Whenever the string "beside" turns up in a line below, that line should be copied.
::::::::
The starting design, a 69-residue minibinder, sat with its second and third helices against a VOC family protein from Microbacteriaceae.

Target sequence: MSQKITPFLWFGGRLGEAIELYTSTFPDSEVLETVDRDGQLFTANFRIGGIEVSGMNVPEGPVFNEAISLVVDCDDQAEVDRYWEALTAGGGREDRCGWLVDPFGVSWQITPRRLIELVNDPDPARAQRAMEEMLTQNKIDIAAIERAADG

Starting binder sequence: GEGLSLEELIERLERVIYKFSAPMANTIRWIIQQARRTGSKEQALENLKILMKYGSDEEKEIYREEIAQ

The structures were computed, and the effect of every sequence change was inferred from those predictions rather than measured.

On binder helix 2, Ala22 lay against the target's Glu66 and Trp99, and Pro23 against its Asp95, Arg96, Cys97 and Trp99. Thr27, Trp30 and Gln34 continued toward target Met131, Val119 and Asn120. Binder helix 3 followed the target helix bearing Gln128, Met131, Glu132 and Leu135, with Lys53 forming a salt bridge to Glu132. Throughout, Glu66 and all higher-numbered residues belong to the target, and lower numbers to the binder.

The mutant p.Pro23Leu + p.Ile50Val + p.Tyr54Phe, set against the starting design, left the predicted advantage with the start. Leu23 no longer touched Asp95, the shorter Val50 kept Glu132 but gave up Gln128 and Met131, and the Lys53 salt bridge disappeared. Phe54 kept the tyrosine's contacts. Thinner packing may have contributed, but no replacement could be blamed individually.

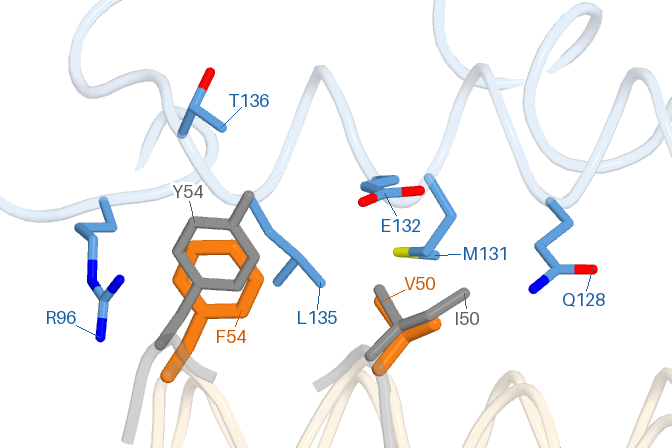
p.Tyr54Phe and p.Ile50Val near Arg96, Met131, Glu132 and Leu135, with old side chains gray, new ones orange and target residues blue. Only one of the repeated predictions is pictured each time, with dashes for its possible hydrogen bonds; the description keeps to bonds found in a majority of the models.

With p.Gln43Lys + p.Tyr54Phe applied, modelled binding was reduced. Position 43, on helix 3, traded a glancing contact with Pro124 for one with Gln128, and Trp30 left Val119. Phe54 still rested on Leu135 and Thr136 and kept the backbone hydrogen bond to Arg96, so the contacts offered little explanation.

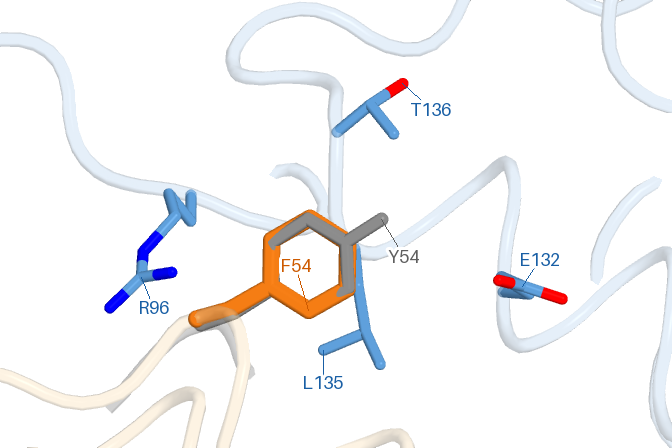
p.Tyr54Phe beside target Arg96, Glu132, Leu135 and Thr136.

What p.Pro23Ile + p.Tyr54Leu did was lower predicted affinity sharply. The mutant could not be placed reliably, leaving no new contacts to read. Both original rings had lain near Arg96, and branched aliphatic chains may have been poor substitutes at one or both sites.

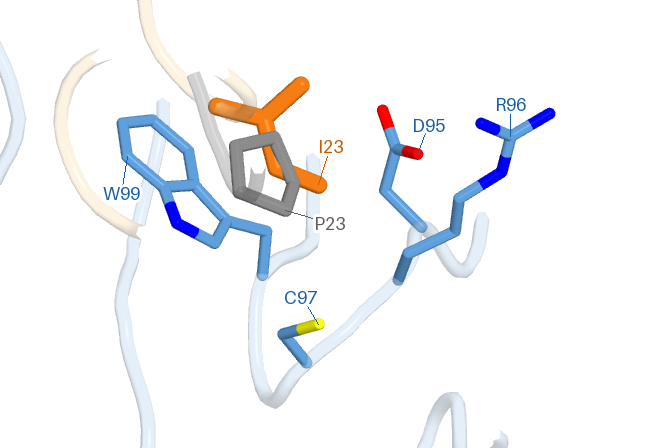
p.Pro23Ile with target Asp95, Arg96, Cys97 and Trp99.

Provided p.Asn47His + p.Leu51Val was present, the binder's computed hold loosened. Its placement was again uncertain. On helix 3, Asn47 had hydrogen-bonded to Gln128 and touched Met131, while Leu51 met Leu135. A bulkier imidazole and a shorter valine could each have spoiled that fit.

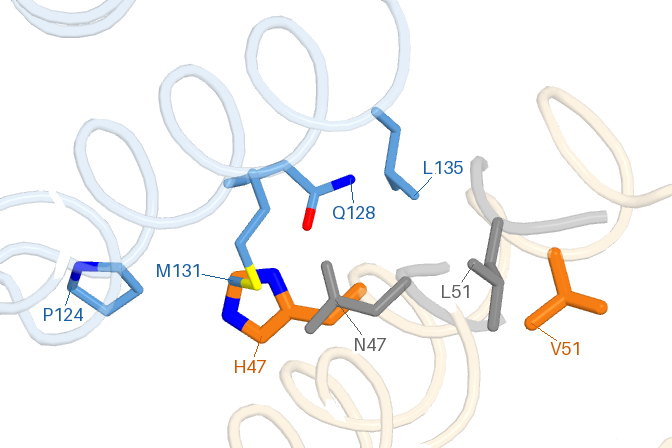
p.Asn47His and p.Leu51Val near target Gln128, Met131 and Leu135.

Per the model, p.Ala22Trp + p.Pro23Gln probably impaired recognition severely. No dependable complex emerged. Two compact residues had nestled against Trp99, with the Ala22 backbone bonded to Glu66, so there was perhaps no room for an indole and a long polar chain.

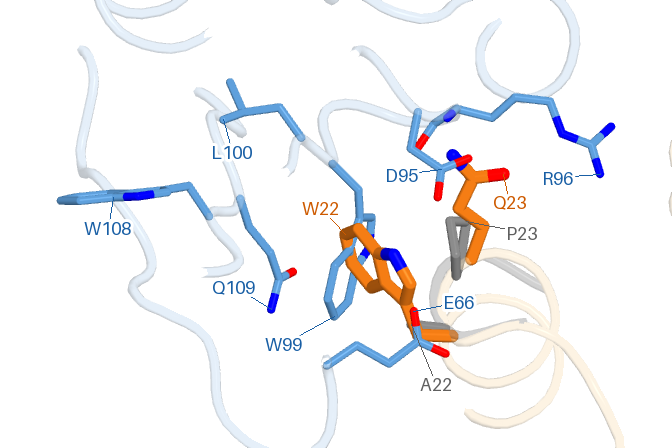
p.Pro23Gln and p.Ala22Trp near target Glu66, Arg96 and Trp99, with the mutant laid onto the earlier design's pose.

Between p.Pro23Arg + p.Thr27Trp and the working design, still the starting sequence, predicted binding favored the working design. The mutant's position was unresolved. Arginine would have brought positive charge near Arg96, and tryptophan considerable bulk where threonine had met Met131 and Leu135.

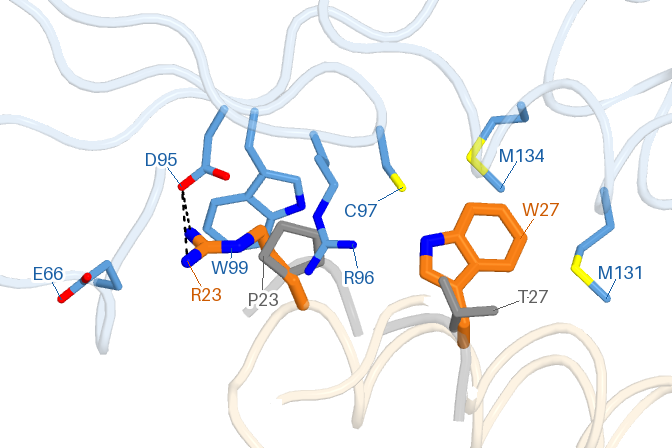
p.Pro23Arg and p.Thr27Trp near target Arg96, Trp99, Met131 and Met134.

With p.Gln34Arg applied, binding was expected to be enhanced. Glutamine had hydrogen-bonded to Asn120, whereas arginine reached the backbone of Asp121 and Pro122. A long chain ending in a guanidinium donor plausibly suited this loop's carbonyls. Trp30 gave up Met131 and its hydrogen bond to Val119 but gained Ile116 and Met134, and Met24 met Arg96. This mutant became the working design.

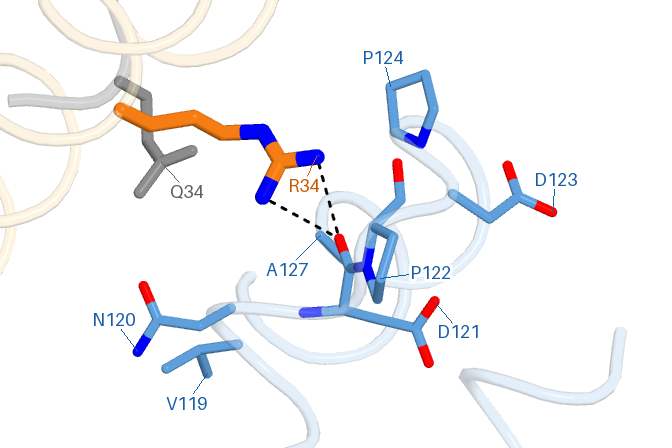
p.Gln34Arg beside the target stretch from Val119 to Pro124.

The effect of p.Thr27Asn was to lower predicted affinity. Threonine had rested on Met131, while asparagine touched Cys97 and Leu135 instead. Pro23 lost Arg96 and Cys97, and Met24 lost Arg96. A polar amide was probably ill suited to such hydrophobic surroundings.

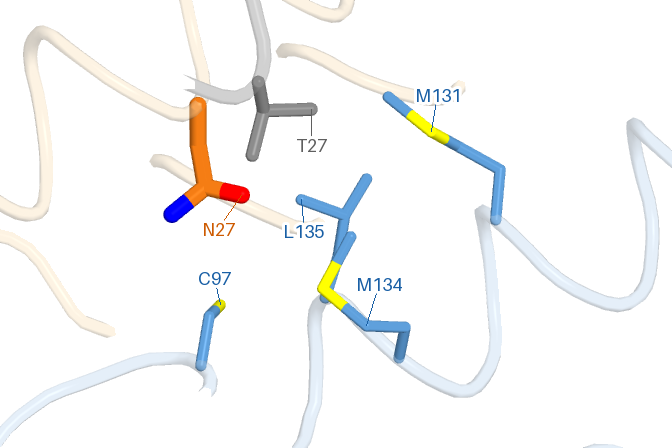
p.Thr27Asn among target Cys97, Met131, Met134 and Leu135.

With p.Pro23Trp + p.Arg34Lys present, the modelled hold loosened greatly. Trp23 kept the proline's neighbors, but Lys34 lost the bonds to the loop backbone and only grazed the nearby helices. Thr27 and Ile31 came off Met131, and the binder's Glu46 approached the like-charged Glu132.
::::::::
**Response below**
p.Tyr54Phe beside target Arg96, Glu132, Leu135 and Thr136.
p.Gln34Arg beside the target stretch from Val119 to Pro124.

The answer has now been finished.